The 2014 70.3 World Championship was my thirty-ninth Half Ironman distance race. So, I’ve had some opportunities to figure out what works well for me and what does not over the years. I am a bit of a data dork and love to analyze my race data.
Race Day Numbers
My effort on race day is dictated by triangulating my perceived effort, heart rate, and power in that order. I have found that I need to ride to my own feel. If I get too hung up on a certain power number or heart rate, then I do not race as well. However, I do know my zones very well from my training. When I line up for a race, I know exactly what I am capable of. I may have a good day or a bad day, but I am not just guessing what I can do. So I keep a close eye on my numbers like Normalized Power® (NP®), heart rate, cadence, and speed throughout the race to see how I am riding.
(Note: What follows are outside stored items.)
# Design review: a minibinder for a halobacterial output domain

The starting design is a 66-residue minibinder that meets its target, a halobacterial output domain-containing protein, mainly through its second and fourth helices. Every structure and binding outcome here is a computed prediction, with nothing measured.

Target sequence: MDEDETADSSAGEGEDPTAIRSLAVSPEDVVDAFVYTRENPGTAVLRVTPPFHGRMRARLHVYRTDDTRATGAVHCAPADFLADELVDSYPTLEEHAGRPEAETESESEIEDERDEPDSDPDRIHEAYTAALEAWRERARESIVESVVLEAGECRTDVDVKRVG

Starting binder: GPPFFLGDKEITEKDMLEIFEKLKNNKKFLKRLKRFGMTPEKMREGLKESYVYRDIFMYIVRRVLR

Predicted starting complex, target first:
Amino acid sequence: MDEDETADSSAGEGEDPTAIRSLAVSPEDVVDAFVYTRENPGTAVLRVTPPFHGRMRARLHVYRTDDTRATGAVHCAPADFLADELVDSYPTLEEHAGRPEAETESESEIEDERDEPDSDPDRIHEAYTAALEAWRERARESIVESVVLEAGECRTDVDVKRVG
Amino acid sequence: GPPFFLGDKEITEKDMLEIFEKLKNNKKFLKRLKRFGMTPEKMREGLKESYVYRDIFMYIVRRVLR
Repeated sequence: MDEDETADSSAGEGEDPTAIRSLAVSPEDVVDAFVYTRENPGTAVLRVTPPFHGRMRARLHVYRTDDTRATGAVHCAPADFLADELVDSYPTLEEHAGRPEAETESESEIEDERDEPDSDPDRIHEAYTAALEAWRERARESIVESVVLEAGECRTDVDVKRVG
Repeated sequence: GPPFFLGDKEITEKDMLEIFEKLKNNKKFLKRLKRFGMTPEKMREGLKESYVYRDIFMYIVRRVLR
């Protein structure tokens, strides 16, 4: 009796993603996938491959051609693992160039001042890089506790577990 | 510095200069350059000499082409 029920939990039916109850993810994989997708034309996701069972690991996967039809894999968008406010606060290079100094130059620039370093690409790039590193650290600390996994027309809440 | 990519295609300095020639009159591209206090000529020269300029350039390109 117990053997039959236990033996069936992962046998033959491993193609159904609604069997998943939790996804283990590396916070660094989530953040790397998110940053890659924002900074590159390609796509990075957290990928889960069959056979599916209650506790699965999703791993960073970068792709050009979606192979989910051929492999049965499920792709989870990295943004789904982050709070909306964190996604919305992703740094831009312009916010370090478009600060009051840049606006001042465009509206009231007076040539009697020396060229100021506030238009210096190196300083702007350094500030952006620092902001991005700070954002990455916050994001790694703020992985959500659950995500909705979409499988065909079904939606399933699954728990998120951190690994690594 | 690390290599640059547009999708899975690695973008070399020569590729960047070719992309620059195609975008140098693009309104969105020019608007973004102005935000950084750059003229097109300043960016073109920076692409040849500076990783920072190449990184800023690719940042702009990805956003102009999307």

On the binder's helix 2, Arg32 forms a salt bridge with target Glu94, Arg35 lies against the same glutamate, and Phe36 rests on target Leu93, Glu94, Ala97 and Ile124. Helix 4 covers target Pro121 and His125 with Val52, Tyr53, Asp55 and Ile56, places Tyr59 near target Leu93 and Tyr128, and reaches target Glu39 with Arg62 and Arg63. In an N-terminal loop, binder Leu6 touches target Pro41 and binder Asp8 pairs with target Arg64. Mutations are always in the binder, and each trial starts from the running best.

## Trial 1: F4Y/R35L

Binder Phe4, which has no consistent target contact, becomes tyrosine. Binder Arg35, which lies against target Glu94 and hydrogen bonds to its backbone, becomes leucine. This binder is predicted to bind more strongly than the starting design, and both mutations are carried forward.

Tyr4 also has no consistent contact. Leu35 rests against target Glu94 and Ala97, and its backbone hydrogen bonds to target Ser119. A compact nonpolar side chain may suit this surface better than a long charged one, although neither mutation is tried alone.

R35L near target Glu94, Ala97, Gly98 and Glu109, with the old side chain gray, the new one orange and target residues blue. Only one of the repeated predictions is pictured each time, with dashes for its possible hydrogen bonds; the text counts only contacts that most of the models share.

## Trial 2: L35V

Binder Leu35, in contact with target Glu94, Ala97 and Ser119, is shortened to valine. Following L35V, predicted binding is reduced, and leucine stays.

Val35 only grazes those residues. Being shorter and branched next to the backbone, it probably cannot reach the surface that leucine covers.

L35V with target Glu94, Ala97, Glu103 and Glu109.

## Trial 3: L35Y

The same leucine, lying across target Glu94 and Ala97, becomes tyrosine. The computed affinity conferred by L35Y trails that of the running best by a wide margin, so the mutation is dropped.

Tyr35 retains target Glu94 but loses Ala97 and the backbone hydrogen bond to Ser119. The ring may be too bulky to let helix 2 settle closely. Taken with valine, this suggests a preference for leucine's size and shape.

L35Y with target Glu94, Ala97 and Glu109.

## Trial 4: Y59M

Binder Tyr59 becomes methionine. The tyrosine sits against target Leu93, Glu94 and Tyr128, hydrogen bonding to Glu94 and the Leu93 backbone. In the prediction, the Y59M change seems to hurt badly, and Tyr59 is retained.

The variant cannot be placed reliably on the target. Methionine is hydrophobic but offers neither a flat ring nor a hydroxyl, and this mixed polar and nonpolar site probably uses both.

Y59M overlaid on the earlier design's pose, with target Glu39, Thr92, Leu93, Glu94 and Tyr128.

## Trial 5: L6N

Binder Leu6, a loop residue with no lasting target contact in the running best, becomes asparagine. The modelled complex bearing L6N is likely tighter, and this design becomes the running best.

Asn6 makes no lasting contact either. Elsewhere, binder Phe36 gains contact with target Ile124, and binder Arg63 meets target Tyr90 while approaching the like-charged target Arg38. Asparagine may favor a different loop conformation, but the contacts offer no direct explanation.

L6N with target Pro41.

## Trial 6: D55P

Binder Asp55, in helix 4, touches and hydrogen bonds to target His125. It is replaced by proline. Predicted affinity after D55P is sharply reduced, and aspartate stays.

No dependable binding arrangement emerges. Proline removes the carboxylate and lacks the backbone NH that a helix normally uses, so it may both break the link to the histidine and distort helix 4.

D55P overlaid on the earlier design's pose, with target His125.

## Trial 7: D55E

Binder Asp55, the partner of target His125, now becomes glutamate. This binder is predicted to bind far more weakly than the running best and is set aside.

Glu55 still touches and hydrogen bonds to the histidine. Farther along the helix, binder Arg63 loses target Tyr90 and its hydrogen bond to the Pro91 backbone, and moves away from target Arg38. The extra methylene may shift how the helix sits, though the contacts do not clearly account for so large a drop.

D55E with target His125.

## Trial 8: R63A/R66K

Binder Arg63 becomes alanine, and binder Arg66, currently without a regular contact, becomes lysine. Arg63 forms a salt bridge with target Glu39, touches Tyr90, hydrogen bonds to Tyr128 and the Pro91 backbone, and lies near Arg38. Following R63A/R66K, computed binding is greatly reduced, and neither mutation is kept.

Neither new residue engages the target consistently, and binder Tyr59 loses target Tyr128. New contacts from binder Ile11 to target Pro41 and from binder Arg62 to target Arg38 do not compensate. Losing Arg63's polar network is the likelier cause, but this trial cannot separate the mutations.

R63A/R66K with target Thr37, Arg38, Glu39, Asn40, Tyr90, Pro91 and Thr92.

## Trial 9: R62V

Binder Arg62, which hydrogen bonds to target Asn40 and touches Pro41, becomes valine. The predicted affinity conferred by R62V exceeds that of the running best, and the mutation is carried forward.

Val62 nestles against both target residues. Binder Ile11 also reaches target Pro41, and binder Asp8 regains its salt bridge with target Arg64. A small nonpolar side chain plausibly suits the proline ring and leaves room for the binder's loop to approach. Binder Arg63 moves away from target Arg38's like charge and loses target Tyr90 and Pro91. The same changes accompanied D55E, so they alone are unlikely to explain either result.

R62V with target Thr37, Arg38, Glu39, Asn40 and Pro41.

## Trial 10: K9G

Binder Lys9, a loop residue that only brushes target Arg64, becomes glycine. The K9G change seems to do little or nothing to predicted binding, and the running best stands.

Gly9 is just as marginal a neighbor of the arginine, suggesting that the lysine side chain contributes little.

I have found that this helps me to stay patient at the beginning of the bike leg, when my legs are fresh and to stay focused in the middle to later sections. I have had a tendency to flake out a bit in the past and my effort has dipped due to the lack of focus.
Post Race Analysis
According to Hunter Allen and Andrew Coggan in their book, Training and Racing with a Power Meter, the optimal Intensity Factor® (IF®) range to race a Half Ironman is .83-.87. IF shows how intense your effort was as a percentage of your Functional Threshold Power (FTP).I have, personally, seen mine range from .76-.87 over the years.
Another one of the other parameters I look at after a race is the Variability Index (VI). VI indicates how smooth your power output was over the ride. The lower your VI, 1.0 being perfect, the more evenly your power production. Joe Friel has stated that an optimal VI for triathlons is 1.05 or below in order to run well off the bike. I have ranged between 1.00-1.08 during my Half Ironman events.
Data in Action
Here is a look at my data from the 2014 Ironman 70.3 World Championship in Mont Tremblant, Canada
My Intensity factor came in at .82 for this race. While slightly below what I normally see, I felt that I performed well on the day. I had gotten dunked during the start of the swim segment, which cost me a little bit of time. So, I knew I needed to ride well in order to be in a competitive position starting the run.
Each race is unique and the dynamics of the Mnt. Tremblant bike course were frustrating at times as packs formed and the tightness of the course design caused a few bottlenecks. In spite of these unfortunate situations, I was able to ride consistent and pretty much stuck to my game plan. I ended up with a variability index of 1.02 for the entire ride. However, even with the proper VI, my quads were very fatigued coming off of the bike as I pushed the last 7.5 kilometers as hard as I could. My goal was to create as much separation as possible during this hilly section.
The bike effort brought me into T2 first in my age group. I had an uncharacteristically slow transition and dropped two places coming out onto the run. I could see my competition right in front of me, but I could not match the leg speed of my competition. I ended up getting run down by another athlete and just barely held on for fourth place in the M40-44 bracket by four seconds on fifth place. There were some speedy runners for sure. I was happy with my effort on the day and really felt that I gave everything I had.
While my bike numbers indicated I should have been able to run well, I had used a couple of extra bullets that clearly affected me in hindsight. This illustrates that using numbers can help you make good decisions on race day, even if you gamble a bit. Racing is all about fitness, execution, and good decision making. Using data allows you to build on each of these elements. While my numbers were good, I gambled a bit and it was a good learning experience.